Among the lines of the records, count those containing the word "laid", then give the number alone.
——————
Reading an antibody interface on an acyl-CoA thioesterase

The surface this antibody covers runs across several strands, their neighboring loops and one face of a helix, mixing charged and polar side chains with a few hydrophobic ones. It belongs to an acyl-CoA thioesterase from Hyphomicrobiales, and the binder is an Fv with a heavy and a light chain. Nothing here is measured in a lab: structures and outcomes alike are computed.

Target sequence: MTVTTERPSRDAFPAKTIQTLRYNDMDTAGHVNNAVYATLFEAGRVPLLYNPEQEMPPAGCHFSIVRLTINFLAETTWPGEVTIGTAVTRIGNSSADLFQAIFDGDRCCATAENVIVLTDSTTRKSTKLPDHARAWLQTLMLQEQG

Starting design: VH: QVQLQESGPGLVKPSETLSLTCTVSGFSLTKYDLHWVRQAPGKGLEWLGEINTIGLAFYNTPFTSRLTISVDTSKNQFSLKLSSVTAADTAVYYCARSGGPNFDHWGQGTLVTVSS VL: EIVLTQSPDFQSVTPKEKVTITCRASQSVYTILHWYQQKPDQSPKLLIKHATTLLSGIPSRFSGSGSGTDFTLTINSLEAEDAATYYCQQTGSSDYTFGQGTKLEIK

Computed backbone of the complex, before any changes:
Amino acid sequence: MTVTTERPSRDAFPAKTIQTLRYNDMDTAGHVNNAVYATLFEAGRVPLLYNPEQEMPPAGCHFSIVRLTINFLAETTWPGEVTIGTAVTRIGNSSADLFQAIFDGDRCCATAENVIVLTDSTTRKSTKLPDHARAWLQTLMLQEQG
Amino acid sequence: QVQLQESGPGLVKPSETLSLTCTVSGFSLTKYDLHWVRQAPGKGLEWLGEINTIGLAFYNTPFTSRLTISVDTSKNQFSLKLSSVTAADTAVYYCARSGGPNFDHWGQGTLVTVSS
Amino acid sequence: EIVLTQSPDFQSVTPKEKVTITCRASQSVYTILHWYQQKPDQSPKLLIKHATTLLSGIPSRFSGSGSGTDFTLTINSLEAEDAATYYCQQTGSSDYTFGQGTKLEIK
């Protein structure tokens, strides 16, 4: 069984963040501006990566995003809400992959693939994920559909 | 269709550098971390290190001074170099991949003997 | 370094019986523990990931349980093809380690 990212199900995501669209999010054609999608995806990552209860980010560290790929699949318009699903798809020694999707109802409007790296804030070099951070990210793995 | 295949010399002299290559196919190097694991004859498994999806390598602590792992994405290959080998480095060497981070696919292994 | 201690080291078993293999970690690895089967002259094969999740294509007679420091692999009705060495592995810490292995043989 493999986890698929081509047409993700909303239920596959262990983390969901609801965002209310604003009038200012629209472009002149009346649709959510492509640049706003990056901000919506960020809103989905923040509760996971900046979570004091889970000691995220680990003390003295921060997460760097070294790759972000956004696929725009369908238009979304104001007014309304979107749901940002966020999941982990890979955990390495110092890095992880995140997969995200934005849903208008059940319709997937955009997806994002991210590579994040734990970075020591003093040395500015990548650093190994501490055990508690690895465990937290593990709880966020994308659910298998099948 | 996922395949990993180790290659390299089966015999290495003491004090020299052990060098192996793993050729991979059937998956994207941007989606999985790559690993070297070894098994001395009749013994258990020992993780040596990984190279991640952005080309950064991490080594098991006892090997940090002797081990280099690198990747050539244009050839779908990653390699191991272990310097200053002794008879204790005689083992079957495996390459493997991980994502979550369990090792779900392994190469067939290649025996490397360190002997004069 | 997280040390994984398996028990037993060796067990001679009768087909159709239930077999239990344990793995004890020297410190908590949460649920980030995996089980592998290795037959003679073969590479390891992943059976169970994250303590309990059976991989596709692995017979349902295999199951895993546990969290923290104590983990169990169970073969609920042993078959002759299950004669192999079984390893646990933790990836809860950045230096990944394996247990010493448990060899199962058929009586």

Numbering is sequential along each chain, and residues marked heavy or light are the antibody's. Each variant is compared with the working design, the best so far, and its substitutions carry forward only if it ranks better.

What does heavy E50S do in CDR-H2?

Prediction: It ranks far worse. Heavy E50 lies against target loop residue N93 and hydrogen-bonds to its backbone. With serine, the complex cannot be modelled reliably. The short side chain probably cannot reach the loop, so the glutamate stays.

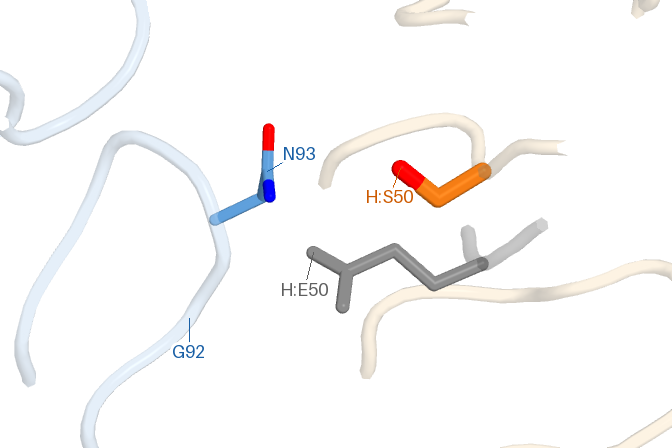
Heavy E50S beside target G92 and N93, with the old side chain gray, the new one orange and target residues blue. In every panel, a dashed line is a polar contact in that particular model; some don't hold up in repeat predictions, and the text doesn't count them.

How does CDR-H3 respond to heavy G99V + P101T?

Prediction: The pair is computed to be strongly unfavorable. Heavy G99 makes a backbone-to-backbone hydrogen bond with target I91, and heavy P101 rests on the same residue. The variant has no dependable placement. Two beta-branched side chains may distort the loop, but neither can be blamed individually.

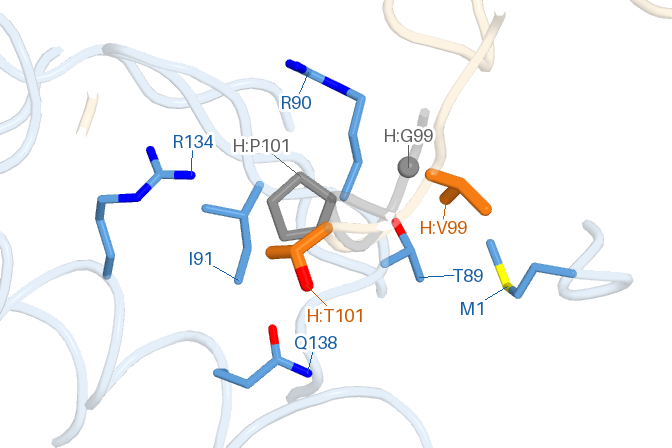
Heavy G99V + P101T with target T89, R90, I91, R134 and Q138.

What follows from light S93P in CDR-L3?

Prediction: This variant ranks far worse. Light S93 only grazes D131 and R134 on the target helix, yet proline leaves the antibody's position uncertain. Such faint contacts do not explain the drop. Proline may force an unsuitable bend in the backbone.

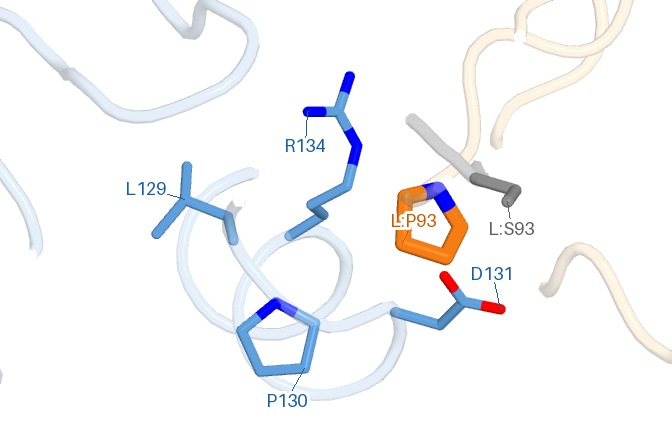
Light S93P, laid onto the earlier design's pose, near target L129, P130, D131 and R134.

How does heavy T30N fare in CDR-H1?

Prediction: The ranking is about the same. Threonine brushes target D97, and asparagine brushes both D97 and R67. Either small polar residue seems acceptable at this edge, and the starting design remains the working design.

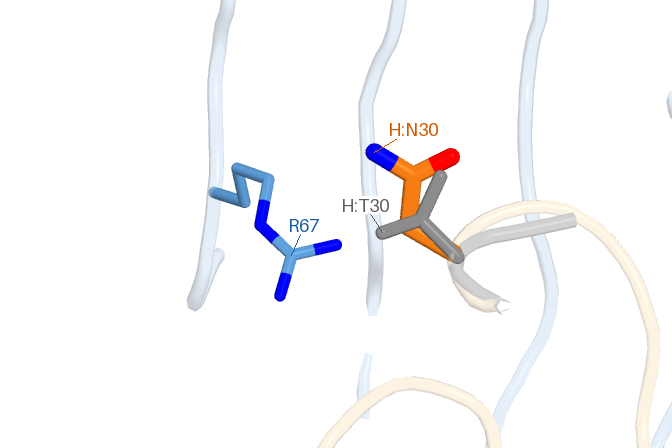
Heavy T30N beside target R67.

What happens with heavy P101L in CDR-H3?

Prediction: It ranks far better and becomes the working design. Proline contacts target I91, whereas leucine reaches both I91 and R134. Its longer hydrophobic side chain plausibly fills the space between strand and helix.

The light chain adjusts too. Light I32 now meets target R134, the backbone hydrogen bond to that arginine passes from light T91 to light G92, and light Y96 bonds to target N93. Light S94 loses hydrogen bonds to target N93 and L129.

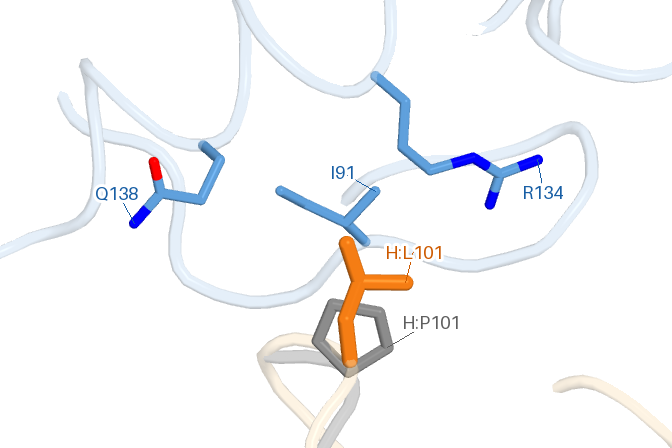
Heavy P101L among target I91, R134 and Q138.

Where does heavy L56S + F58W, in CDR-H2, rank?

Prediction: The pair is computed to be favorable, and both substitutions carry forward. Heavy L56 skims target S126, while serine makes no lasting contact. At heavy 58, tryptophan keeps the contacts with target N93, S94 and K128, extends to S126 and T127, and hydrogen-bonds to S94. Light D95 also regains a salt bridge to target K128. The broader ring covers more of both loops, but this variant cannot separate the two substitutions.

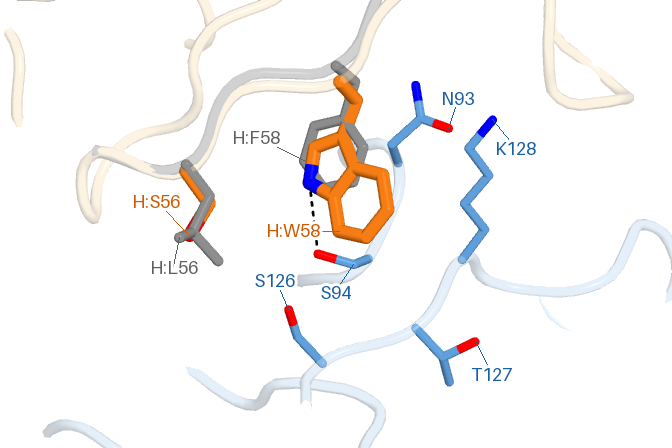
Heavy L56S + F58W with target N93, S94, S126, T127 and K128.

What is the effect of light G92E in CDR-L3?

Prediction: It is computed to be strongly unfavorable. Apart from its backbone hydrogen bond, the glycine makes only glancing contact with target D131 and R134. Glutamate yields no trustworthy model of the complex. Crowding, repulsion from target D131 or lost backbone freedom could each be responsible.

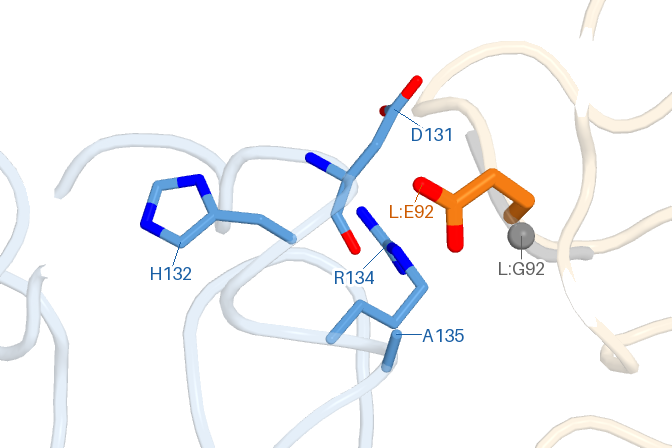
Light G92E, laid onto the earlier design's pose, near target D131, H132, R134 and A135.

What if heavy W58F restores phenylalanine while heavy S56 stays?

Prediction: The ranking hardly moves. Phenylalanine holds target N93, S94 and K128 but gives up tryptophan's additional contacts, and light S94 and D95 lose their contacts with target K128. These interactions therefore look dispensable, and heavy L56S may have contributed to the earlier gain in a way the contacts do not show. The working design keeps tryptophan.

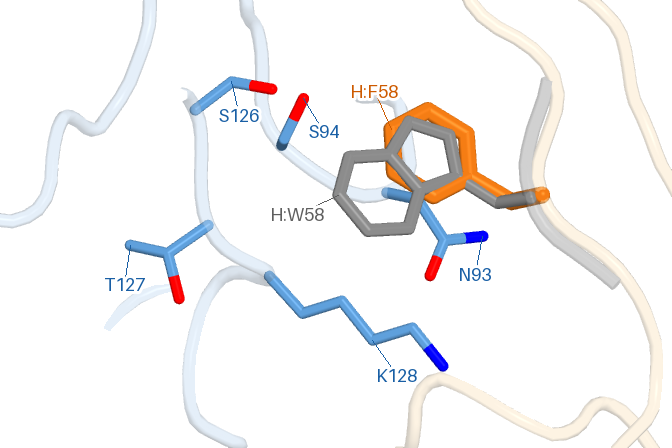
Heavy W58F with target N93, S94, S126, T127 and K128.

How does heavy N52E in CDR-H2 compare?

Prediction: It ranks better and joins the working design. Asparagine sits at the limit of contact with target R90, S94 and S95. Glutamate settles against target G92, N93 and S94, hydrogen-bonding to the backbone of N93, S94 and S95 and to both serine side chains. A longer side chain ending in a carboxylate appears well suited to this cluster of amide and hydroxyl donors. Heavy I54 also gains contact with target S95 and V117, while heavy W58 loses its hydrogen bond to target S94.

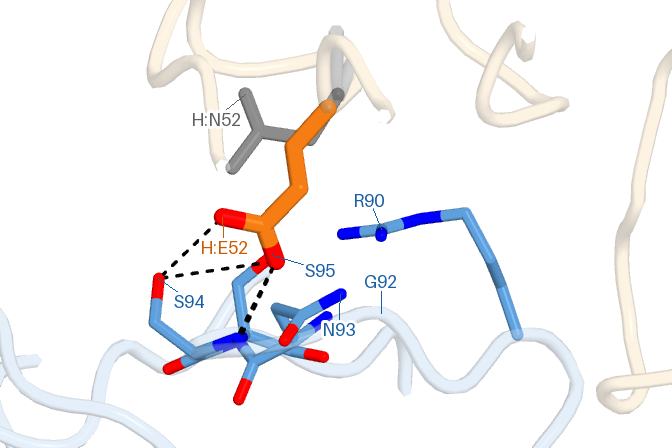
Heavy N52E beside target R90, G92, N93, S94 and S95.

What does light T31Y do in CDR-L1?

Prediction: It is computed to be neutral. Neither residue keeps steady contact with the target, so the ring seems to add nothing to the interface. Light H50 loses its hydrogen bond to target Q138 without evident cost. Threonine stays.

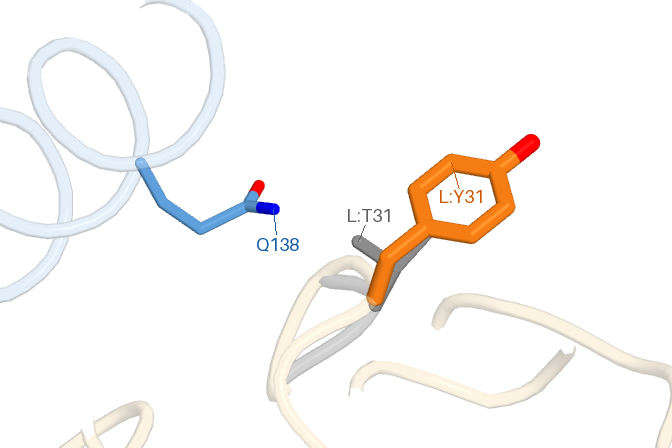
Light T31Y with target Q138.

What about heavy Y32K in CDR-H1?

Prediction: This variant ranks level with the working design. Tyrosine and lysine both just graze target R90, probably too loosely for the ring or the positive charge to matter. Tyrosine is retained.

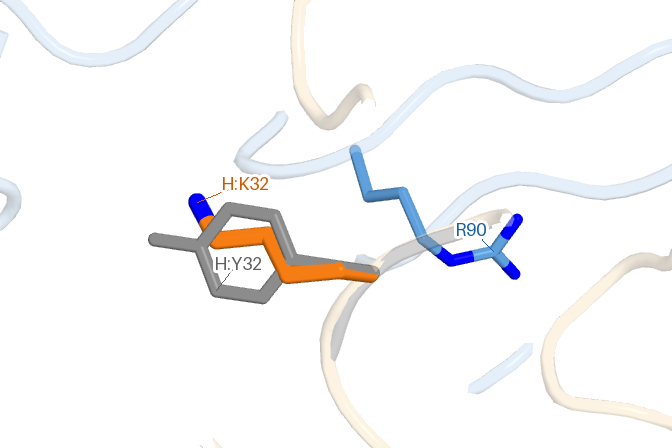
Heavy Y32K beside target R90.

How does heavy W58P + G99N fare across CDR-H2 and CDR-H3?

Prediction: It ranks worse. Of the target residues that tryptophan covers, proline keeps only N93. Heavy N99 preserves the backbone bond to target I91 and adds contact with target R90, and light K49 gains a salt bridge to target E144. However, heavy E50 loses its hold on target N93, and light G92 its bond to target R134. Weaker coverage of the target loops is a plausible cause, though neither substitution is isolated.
——————
Task answer.
2